For someone with an inflammatory bowel disease like Crohn’s disease or ulcerative colitis, diet becomes even more important, especially during a flare-up. Certain foods can trigger flares. While the trigger foods are specific to the person, they may include some of the foods on this list. Overall, avoiding low-residue foods are the best way to go.
It’s alright to turn to synthetic drugs to aid in inflammation, especially if the payoff is healthy joints and organs. One of the most common ways to treat inflammatory diseases is by use of nonsteroidal anti-inflammatory drugs (NSAIDs). These include some of the most prolific over-the-counter painkillers, like naproxen (Aleve) and ibuprofen (Advil). Others are available by prescription only. Some doctors may prescribe steroids. If the inflammation is related to a specific condition, then a doctor may prescribe other medications to block the development of the disease.
There are certain supplements and natural remedies that people with chronic inflammation turn to. One popular remedy is turmeric, which patients take either by adding to their food or taking in supplement form. There are also excellent supplements that contain curcumin, the bright yellow antioxidant found in turmeric. Products like curamin and CuraMed Superior Absorption Curcumin are designed to deliver curcumin so that it is well-absorbed by the body.

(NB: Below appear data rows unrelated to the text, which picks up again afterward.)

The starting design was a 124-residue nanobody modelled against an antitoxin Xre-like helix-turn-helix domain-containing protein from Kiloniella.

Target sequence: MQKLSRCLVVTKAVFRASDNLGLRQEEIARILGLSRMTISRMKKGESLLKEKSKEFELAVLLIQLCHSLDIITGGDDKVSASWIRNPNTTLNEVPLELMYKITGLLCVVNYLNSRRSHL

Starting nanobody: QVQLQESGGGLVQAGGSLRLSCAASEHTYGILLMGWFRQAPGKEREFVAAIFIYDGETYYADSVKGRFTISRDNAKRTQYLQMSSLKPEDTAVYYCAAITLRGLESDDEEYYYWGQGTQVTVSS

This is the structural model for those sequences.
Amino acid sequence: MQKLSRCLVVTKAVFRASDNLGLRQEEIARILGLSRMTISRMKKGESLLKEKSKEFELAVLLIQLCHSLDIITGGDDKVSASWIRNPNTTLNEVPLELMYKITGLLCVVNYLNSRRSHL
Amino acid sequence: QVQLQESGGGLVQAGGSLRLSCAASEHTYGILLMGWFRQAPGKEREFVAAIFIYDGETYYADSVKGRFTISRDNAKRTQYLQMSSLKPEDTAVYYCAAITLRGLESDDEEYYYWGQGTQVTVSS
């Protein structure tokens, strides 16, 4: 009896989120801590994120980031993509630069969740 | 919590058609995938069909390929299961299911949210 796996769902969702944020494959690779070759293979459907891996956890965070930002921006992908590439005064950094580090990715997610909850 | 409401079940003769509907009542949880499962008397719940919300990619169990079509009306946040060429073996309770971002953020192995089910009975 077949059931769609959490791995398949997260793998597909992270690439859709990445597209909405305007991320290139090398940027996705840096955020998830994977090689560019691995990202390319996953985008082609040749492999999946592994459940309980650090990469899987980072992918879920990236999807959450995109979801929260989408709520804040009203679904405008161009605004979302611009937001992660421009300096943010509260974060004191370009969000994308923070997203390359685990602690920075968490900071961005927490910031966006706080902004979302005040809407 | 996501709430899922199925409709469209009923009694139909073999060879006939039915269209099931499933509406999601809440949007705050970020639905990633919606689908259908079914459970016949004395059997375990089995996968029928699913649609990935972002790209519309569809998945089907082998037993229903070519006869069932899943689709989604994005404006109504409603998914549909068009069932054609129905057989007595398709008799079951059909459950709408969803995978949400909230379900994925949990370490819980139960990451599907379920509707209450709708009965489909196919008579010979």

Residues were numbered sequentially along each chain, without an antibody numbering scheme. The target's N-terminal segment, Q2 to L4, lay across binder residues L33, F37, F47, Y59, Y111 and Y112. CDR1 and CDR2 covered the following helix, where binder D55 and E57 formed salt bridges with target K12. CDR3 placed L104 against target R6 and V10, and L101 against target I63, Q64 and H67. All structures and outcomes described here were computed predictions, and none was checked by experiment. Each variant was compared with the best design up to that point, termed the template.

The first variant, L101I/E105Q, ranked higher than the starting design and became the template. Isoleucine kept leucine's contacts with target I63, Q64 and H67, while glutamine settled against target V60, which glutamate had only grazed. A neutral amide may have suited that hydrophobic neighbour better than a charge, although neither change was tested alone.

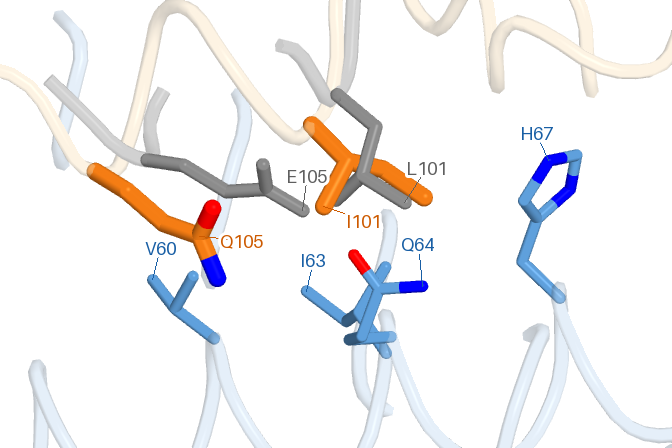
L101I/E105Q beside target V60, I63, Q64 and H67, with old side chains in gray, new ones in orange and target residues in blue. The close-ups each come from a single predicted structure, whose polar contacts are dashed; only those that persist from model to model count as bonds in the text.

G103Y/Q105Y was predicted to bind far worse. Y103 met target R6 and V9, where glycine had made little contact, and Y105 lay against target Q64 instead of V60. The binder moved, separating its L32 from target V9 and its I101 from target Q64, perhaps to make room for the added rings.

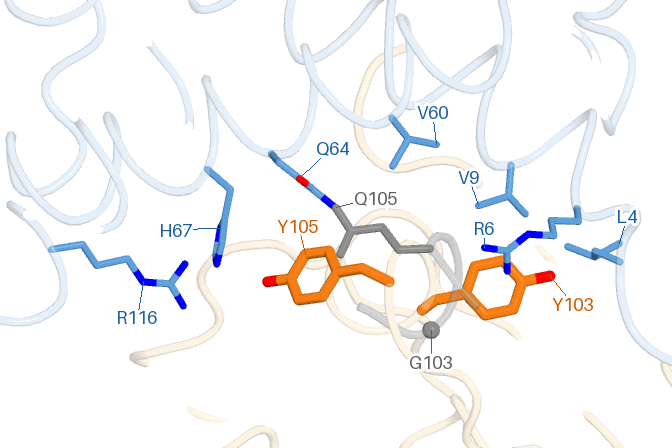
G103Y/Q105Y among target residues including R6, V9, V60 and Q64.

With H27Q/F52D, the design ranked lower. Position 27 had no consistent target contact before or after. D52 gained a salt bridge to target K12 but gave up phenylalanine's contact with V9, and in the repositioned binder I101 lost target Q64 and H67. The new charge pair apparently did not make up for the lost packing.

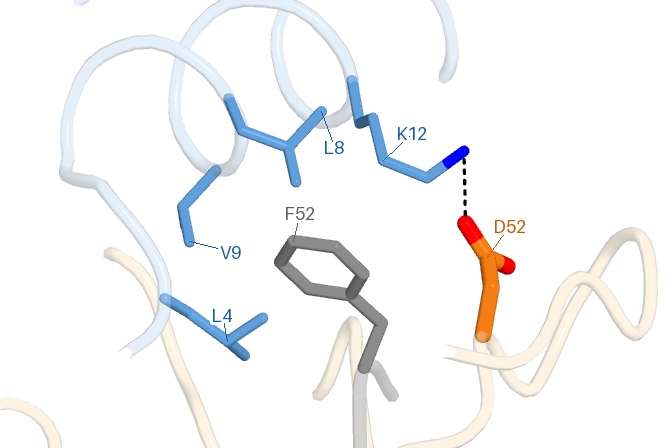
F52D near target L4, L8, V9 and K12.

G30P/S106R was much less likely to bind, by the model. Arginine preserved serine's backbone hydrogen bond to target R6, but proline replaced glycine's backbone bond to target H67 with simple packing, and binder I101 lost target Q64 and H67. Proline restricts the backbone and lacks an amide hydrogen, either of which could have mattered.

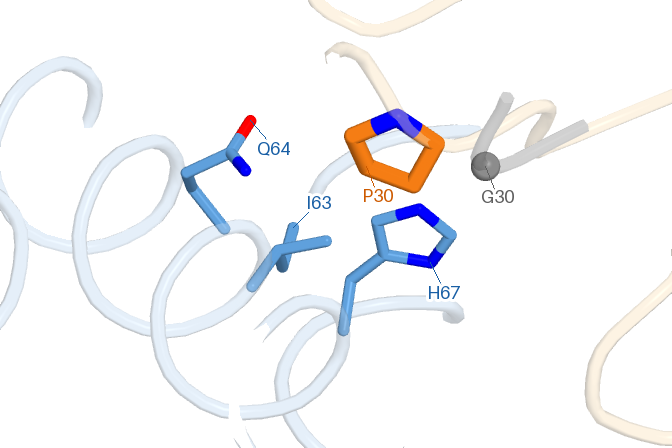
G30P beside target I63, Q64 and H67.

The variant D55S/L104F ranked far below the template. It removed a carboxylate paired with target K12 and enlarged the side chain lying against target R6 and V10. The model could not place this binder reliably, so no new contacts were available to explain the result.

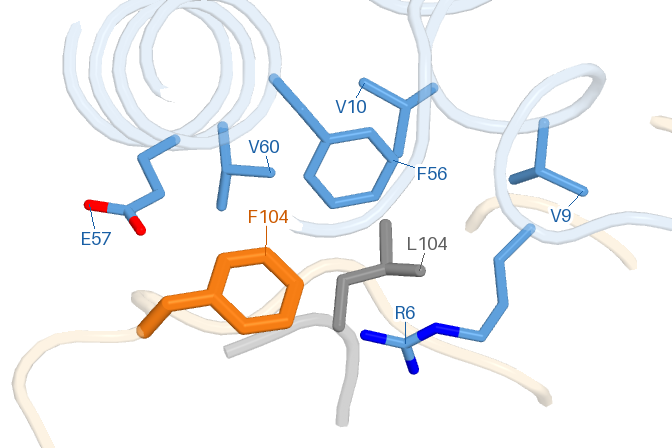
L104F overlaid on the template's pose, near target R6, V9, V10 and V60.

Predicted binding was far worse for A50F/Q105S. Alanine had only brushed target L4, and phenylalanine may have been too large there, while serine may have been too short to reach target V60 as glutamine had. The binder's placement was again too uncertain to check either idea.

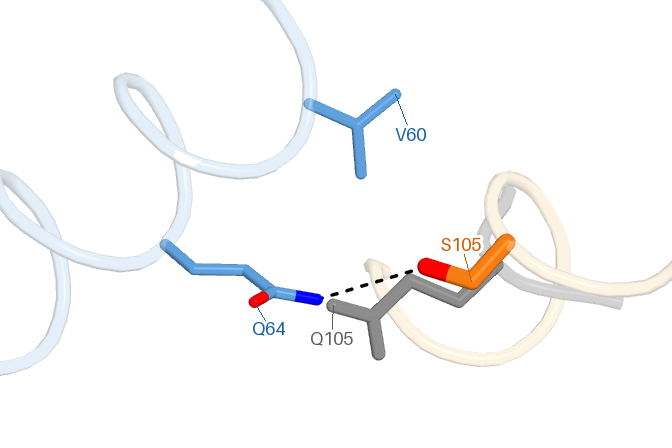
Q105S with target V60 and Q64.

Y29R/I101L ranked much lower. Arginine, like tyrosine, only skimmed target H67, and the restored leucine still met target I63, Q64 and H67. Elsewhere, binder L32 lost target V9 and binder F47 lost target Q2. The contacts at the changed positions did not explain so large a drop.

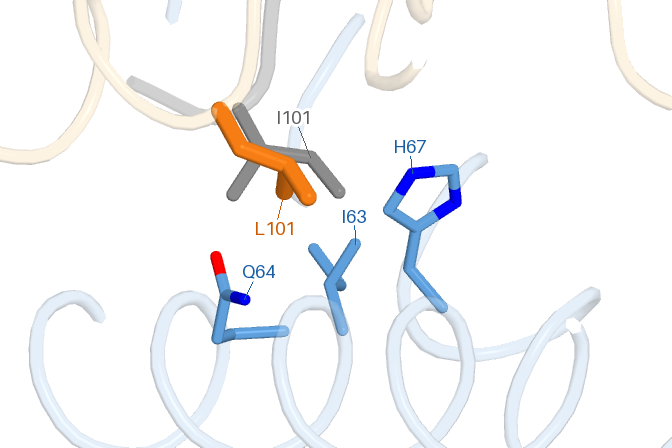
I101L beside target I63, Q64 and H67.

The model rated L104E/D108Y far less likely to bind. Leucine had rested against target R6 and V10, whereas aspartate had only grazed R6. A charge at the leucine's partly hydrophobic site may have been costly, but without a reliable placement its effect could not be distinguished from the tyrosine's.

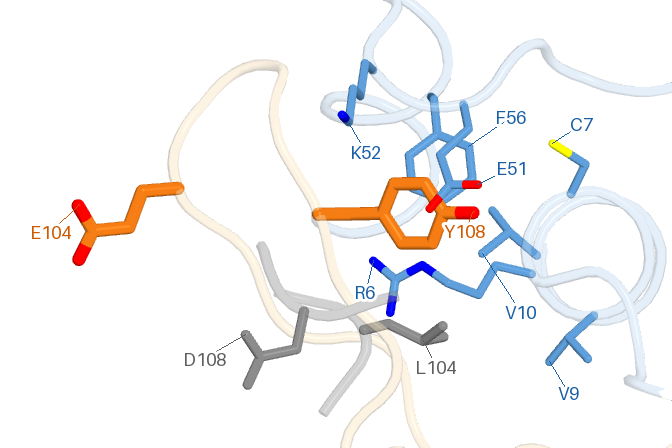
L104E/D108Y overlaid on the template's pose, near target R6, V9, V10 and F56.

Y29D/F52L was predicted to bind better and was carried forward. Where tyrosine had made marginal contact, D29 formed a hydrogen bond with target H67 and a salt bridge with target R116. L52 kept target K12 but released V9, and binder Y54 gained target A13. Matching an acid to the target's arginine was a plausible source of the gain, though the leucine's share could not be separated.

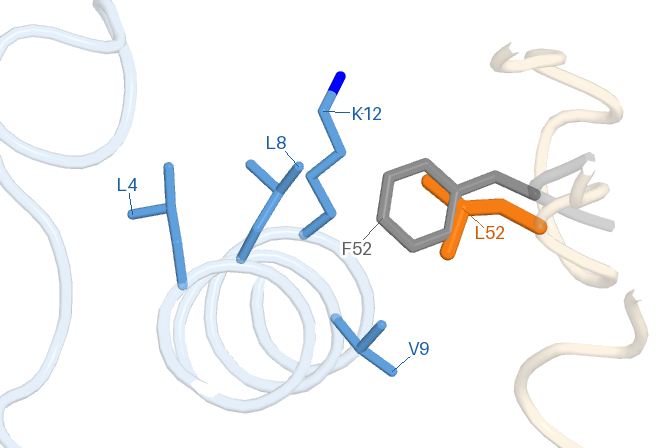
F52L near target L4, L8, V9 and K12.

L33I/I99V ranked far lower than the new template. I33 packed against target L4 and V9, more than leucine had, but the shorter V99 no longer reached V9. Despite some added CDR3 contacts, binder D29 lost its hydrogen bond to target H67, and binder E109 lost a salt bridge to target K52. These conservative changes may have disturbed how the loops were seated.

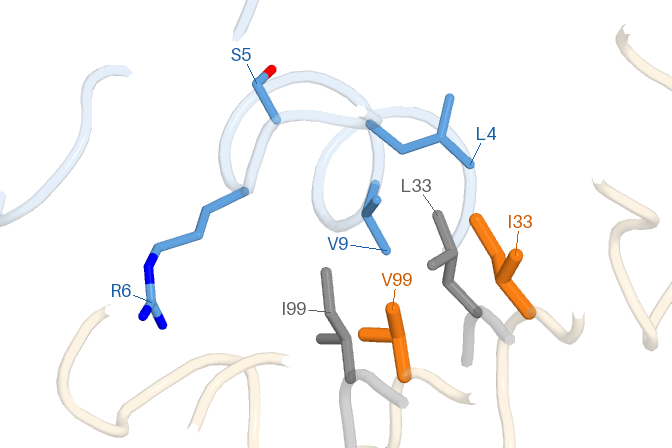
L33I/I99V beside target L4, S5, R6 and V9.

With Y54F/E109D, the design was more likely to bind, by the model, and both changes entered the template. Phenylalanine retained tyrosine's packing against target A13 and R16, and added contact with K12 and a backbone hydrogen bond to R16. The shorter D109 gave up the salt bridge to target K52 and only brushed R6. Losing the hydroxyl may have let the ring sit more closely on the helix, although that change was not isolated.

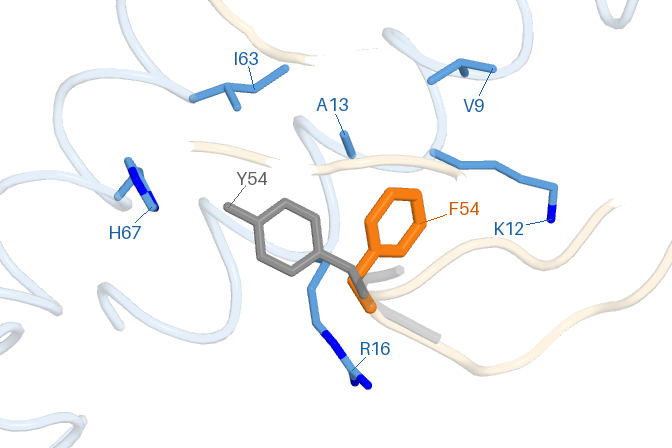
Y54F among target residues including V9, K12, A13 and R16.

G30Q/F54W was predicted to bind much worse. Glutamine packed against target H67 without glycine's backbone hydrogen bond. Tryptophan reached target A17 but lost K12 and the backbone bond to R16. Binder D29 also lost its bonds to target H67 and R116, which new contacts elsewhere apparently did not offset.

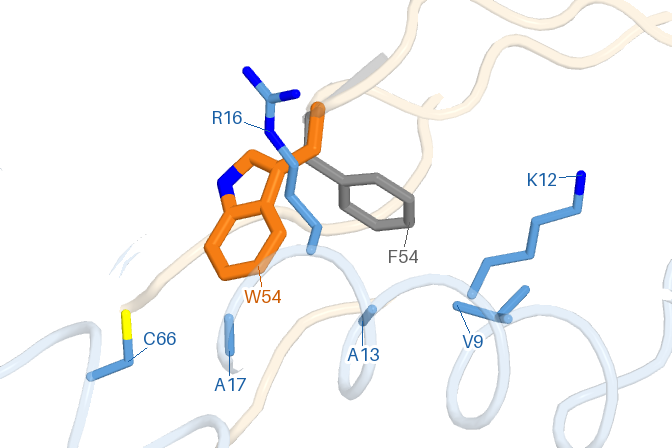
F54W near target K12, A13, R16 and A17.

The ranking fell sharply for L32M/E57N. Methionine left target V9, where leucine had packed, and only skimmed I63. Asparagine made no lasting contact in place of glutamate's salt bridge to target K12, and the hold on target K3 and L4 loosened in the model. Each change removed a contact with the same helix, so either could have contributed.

Staying at a healthy weight is imperative for lots of reasons, one of which is that it’s a cause of inflammation. An overweight person who loses weight will likely notice less pain. Obesity in young people can actually send signals to the brain that something is wrong, which will elicit the inflammatory response.
Doctors advise getting enough sleep–aim for 8 hours a night. It should be good sleep, too. Studies show that people who sleep less than 7 hours a night and people who don’t get good sleep have higher levels of the markers of inflammation.
Keep stress levels low. We all face spurts of stress from time to time (known as acute stress), but when that stress is spread out over a long duration (chronic stress), it begins to have a negative impact on our health. Cortisol, the same hormone that gets released when feel stressed, also regulates inflammation. But if we’re constantly releasing this hormone, it starts to lose its regulatory power. Stress can also cause the creation of inflammatory white blood cells. Therefore, it’s a good idea to incorporate relaxation practices in your day and week. Mindful moments in the morning or evening, a yoga class twice a week, or even dedicated “unplugged” time is essential for your physical health as well as your mental health.
And if you are lucky enough not to deal with chronic inflammation, take these recommendations to heart anyway. They can help prevent inflammation and pain in the long run.